解:
(1) $\because AB=AC,$
$\therefore ∠ B = ∠ C。$
$\because ∠ ADC$是$△ ABD$的外角,
$\therefore ∠ ADC = ∠ B + ∠ BAD,$即$∠ ADE + ∠ CDE = ∠ B + ∠ BAD。$
$\because ∠ B = 40°,$$∠ ADE = 40°,$
$\therefore ∠ CDE = ∠ BAD。$
$\because AB=2,$$DC=2,$
$\therefore AB=DC。$
在$△ ABD$和$△ DCE$中,
$\begin{cases} ∠ BAD = ∠ CDE, \\ AB = DC, \\ ∠ B = ∠ C, \end{cases}$
$\therefore △ ABD ≌ △ DCE \ (\mathrm{ASA})。$
(2) 当$∠ BAD$的度数为$30°$或$60°$时,$△ ADE$是等腰三角形,理由如下:
在$△ ABC$中,$AB=AC,$
$\therefore ∠ B = ∠ C = 40°。$
① 若$AD=AE,$则$∠ AED = ∠ ADE = 40°。$
$\because ∠ AED$是$△ DEC$的外角,
$\therefore ∠ AED = ∠ EDC + ∠ C,$
$\therefore ∠ EDC = 0°,$此时点D、B重合,不符合题意,舍去。

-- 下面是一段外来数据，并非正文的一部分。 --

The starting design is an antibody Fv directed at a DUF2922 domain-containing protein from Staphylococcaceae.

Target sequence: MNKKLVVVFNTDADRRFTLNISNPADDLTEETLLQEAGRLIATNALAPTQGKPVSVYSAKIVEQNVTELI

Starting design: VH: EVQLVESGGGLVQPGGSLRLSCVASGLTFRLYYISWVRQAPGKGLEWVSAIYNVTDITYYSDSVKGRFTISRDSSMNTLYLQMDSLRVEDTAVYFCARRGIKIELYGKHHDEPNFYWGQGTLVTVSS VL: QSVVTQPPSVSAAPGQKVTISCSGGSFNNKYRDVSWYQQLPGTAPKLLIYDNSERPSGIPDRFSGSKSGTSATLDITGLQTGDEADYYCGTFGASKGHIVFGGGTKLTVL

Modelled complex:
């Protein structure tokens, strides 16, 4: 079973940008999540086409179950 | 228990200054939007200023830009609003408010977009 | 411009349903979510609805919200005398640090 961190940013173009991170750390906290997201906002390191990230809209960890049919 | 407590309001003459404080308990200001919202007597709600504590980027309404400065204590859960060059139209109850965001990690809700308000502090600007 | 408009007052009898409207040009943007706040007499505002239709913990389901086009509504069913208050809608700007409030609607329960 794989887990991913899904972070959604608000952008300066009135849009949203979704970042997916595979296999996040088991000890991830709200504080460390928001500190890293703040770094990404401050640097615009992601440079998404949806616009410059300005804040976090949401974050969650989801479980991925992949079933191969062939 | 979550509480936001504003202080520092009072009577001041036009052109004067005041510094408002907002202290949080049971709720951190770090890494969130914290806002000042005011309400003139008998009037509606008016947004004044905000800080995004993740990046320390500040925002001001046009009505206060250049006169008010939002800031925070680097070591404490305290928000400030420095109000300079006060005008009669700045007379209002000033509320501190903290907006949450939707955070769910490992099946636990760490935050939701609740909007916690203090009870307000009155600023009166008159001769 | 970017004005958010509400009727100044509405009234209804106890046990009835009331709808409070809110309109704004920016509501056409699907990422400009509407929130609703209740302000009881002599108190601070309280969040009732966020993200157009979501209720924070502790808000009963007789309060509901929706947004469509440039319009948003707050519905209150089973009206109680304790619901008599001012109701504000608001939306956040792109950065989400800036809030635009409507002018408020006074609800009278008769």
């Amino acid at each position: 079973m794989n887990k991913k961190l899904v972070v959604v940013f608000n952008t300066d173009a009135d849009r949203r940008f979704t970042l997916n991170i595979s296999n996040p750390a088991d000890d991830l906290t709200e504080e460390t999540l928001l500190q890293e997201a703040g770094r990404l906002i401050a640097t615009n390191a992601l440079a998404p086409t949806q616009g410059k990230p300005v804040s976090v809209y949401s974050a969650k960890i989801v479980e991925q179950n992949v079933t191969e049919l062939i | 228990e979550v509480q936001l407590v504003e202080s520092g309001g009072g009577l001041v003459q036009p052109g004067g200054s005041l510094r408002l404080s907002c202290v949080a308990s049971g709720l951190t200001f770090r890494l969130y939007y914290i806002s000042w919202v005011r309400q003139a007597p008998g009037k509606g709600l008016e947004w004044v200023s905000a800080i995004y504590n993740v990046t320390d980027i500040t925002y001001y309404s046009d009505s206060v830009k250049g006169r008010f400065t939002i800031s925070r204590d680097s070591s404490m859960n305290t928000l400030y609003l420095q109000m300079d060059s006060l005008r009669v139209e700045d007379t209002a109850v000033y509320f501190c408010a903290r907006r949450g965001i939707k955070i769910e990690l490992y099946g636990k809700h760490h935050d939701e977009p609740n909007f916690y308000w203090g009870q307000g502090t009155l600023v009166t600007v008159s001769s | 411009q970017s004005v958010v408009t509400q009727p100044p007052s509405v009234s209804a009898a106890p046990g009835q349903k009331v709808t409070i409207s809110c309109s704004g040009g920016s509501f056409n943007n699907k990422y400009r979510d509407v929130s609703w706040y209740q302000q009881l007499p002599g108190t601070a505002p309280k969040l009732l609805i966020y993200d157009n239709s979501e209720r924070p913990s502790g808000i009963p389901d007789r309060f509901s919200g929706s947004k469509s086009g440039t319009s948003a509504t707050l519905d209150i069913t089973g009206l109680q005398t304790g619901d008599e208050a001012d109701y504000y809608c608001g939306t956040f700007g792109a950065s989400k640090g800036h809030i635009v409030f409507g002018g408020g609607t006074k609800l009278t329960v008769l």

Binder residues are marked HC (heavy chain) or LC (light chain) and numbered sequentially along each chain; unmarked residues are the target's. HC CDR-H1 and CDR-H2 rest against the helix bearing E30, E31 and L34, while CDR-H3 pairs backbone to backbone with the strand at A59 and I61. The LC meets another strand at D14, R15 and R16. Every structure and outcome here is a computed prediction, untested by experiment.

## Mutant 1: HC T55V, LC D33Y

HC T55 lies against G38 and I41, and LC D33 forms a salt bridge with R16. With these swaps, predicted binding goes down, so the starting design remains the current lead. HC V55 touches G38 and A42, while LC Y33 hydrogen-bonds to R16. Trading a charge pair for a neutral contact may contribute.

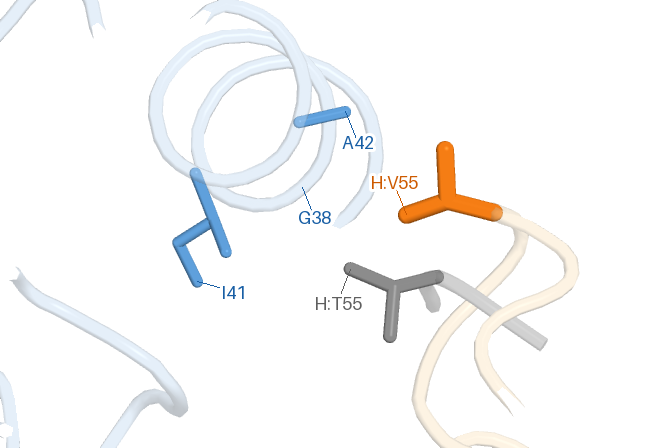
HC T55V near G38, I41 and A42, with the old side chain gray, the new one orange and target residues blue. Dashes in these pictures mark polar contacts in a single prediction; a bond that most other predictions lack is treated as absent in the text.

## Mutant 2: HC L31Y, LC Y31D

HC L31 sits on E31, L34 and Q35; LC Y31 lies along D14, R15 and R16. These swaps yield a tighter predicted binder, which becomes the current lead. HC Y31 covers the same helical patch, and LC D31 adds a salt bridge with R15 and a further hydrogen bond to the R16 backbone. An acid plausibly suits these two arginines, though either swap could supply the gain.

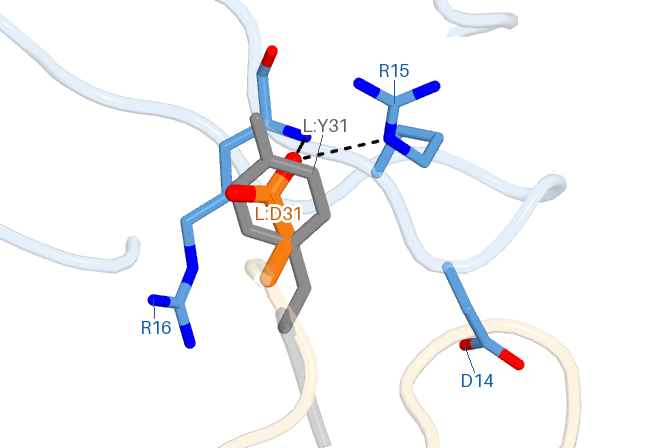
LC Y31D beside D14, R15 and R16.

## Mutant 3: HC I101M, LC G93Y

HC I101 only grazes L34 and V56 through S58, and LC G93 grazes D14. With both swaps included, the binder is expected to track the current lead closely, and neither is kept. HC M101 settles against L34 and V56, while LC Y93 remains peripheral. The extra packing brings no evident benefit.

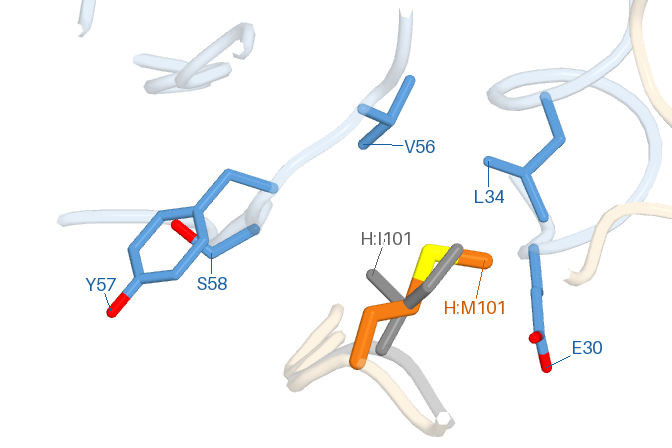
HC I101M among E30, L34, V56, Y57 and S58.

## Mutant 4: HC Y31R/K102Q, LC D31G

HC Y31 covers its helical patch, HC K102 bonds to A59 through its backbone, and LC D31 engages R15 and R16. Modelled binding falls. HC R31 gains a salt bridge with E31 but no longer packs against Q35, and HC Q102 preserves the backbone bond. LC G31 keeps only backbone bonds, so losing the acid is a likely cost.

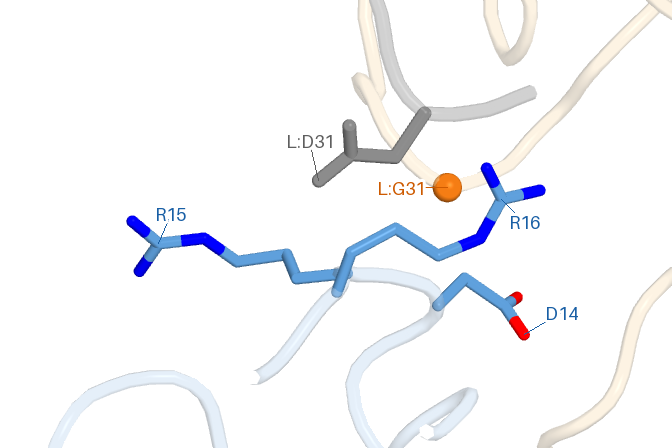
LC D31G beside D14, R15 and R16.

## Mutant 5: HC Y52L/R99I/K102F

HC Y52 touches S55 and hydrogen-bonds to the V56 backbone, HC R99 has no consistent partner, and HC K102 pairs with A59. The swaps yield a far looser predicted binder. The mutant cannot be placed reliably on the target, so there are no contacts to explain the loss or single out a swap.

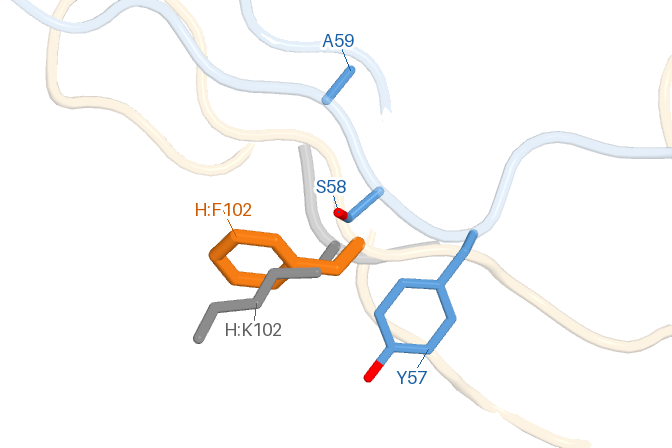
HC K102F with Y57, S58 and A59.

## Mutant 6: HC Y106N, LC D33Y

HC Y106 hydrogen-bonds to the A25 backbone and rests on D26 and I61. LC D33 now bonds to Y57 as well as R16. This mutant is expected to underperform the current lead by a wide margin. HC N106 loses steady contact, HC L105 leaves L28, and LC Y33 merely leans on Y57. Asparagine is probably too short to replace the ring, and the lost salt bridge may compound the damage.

② 若$AD=ED,$则$∠ DAE = ∠ DEA = \frac{1}{2}(180° - ∠ ADE) = \frac{1}{2} × (180° - 40°) =70°。$
$\because ∠ AED = ∠ EDC + ∠ C,$
$\therefore ∠ EDC = 30°,$
$\therefore ∠ BAD = ∠ EDC = 30°。$
③ 若$AE=DE,$则$∠ DAE = ∠ ADE = 40°。$
$\because △ ABC$的内角和为$180°,$
$\therefore ∠ BAC = 180° - 2×40° = 100°,$
$\therefore ∠ BAD = 100° - 40° = 60°。$
综上所述,当$∠ BAD$的度数为$30°$或$60°$时,$△ ADE$是等腰三角形。